Thanks, Doni, for the suggestion to do the Theyn Chronicles!  I had almost forgotten about these books because they were my very first adult novels.  
You may have heard my little speech about how I became a novelist–the gist of it is, “by accident.” Actually, it’d be more correct to say, “By Providence.” 
You see, I never intended to write novels.  In 1983 I started writing articles and other nonfiction pieces, and after in 1988 I had begun to write children’s picture books.  I also wrote some nonfiction books, then I thought I’d try my hand at fiction for middle graders.  After writing two or three series of those, one of my editors said, “Why don’t you try adult novels?”  And I said, “Okay.” 
The conversation literally went like this:  “Adult novels?  Okay.  What kind?” 
Editor:  “Well, historical seems to be selling well.” 
Angie:  “Okay–what time period?” 
Editor:  “Well . . . Gilbert Morris has the Civil War all sewn up. And Janette Oake is doing those prairie books . . . and the Thoenes are covering Israel . . .” 
Angie:  “Ooooh–is anyone doing medieval times?  Lords, ladies, all that?  That might be fun.” 
Editor:  “Go for it.” 
(Well, that’s paraphrased, but that’s the gist.) 
So I agreed to write three historical novels set in medieval times.  And I didn’t know a thing about medieval times, but soon discovered that it’s not for no reason they are known as the Dark Ages. People couldn’t read and write. Paganism was rampant, and often mixed in with the Catholic faith. And the Catholic faith was pretty much all there was–no four spiritual laws yet, you see, no Martin Luther.  No evangelicalism. 
Hmmm.  How does one write a novel–for the evangelical market– about such dark times?  
And that became my challenge.  A pretty big one, as I soon discovered. 
Tomorrow:  How the specific ideas germinated for Afton of Margate Castle, The Troubadour’s Quest, and Ingram of the Irish. 


  1. Doni Brinkman

    Angie – it was a first for both of us I guess. 🙂 Your first adult novels and my first Angela Hunt books! You won me over with your very first adult trilogy.

  2. Deborah

    yay i loved these books too. i thought they were very edgy for Christian fiction in the early 90s especially the first book.

  3. CrownLaidDown

    Ooh, some new books for me to discover! I’m so excited!!

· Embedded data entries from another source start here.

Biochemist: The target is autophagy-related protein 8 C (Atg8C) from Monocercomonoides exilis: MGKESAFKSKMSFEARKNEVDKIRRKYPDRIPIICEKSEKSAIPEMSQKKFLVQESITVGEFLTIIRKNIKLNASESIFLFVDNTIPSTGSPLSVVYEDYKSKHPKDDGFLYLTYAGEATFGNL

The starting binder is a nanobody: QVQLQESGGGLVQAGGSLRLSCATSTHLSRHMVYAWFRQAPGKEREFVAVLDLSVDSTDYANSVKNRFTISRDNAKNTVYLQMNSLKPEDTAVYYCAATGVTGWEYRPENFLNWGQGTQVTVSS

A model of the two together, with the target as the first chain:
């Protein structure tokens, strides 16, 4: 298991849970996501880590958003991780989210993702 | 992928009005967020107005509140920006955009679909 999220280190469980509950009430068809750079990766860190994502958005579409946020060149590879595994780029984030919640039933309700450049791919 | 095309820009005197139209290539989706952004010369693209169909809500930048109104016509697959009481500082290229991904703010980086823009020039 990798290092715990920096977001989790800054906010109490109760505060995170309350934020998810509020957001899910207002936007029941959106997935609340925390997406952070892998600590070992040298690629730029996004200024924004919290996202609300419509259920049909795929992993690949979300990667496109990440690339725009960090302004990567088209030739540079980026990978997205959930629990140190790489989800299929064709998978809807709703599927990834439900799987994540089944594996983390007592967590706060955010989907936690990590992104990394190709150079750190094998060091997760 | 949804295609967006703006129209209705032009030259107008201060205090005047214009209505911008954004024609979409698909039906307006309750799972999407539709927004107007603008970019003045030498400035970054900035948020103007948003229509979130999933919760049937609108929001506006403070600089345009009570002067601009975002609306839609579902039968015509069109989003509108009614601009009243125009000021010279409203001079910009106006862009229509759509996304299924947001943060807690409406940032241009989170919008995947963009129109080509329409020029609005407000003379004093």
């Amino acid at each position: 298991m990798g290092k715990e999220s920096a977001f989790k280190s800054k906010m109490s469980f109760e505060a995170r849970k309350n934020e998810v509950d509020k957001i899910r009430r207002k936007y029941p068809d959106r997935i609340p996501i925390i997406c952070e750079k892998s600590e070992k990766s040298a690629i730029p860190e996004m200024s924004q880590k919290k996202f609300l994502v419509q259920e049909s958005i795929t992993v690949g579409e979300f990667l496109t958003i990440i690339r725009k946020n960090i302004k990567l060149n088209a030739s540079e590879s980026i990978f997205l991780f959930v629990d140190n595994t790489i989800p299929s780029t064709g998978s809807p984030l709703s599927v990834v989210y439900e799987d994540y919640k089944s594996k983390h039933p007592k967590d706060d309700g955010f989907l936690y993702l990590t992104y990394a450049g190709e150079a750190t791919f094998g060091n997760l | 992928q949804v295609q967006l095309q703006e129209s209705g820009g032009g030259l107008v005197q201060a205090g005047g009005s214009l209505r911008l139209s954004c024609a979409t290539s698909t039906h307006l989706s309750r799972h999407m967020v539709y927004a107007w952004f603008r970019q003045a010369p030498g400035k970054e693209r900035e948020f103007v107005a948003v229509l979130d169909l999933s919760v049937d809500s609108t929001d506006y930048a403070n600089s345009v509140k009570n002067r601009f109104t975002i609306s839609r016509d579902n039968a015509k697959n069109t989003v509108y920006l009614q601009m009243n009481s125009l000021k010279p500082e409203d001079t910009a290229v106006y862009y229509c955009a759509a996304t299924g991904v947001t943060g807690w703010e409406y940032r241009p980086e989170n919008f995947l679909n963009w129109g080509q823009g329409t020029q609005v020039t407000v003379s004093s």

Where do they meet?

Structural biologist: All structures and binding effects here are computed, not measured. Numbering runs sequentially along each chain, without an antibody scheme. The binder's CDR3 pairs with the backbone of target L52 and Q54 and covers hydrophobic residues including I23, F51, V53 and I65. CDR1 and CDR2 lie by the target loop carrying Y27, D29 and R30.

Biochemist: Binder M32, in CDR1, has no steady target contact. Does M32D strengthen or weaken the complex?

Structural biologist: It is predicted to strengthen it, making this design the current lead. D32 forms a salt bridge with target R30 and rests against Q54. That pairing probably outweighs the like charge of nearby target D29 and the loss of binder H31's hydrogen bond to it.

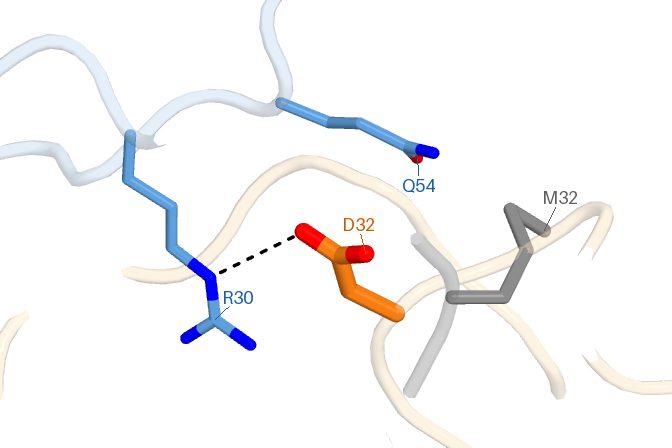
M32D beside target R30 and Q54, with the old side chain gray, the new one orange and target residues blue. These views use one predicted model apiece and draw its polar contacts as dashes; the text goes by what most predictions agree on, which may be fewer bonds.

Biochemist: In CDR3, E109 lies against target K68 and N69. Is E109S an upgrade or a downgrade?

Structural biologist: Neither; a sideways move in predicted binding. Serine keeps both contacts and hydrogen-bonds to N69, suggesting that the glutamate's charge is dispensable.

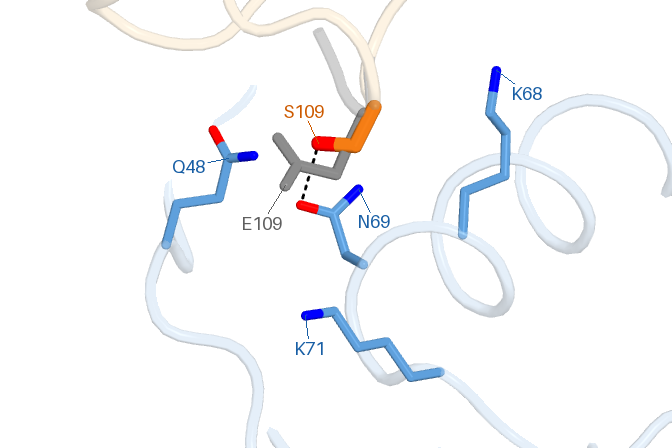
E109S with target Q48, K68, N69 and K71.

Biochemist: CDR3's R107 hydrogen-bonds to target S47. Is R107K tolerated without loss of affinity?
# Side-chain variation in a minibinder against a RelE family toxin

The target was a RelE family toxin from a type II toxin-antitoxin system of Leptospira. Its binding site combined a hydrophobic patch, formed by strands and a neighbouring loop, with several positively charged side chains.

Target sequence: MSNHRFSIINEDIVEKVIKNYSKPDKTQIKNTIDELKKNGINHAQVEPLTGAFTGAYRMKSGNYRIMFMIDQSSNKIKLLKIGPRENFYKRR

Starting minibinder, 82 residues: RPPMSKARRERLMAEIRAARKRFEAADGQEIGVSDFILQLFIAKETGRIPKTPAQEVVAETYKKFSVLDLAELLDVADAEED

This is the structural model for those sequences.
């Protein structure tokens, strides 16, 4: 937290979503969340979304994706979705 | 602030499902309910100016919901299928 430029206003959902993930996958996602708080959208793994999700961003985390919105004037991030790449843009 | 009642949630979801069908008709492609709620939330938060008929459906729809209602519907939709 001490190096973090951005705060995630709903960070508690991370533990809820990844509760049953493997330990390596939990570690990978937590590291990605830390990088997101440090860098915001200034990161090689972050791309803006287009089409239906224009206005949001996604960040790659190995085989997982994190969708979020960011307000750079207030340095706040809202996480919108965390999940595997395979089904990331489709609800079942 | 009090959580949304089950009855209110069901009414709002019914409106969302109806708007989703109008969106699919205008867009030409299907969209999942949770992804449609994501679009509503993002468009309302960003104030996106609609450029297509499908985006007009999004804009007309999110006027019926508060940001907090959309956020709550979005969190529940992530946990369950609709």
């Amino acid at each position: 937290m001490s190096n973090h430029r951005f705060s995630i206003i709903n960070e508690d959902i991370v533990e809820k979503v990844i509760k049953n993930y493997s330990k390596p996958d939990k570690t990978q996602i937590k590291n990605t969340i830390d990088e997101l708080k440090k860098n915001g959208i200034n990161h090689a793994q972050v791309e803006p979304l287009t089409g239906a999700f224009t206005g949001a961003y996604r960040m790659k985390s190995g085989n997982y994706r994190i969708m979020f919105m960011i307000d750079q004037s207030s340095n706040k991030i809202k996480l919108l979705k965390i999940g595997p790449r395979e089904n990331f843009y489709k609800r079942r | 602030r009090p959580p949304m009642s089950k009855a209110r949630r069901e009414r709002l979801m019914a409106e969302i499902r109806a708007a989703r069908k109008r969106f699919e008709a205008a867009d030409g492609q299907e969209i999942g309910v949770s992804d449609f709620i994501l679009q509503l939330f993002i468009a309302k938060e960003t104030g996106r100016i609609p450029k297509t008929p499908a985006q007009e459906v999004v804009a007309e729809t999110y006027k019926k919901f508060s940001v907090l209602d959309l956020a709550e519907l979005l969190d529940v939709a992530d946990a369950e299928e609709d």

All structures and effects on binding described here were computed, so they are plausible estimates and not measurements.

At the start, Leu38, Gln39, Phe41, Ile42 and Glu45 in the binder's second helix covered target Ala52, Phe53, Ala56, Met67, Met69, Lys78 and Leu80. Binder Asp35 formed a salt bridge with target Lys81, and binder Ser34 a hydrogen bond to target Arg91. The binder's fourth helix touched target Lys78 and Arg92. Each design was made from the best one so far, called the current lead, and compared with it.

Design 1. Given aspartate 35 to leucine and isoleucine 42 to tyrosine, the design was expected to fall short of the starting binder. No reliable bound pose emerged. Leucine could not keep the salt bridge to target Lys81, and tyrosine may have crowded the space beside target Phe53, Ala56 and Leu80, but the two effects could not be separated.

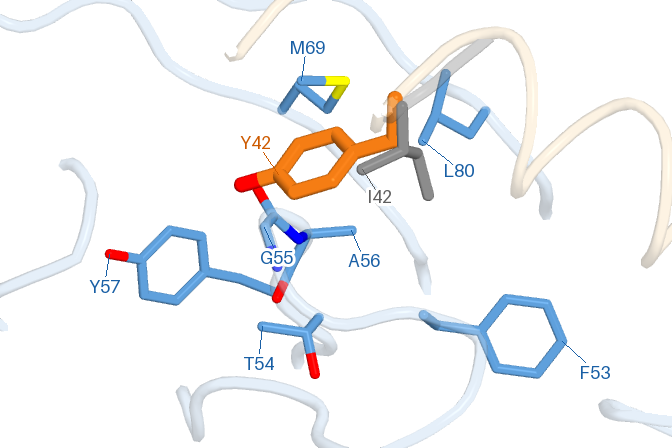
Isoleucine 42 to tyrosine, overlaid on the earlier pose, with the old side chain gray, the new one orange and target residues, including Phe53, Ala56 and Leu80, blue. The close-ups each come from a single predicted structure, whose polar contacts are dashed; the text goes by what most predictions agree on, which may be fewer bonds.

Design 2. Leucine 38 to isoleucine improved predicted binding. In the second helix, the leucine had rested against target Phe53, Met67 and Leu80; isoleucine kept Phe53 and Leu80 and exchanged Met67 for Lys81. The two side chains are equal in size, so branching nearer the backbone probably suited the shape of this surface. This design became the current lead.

    As for the Fairlawn death, can’t you bring them back like in those soap operas??? Perhaps a Lazarus come forth moment??? Hee hee 🙂 It could happen, ya know 🙂

    I do love the characters you are creating in Fairlawn. I’d hate to see any of them go.

    Have a wonderful weekend, Angie. Enjoy those lavender socks!

  4. Ruth

    I absolutely LOVE the Theyn Chronicles…they were my first Angie Hunt books too. 🙂

  5. Anonymous

    Unlike the others, I read the Theyn Chronicles after I had read all of the more recent novels. It was fun going back in time, and the series was so well researched and written. What a wonderful “happenstance” for us that you had that conversation with your editor. Although, I expect, this light would not have been kept under a bushel for long in ANY case! Clyde

  6. Kathy

    I have to write those touching scenes when I’m alone. My kids think I’m crazy enough but if they saw me with tears streaming down my face typing away, well, they’d know for sure.

  7. The Koala Bear Writer

    Loved the Theyn chronicles, when I found them a few years back… I’m a history buff (did a few medieval courses in university) and would love to write in that time period myself (someday when I can do all the research required!). Definately a fascinating time in history.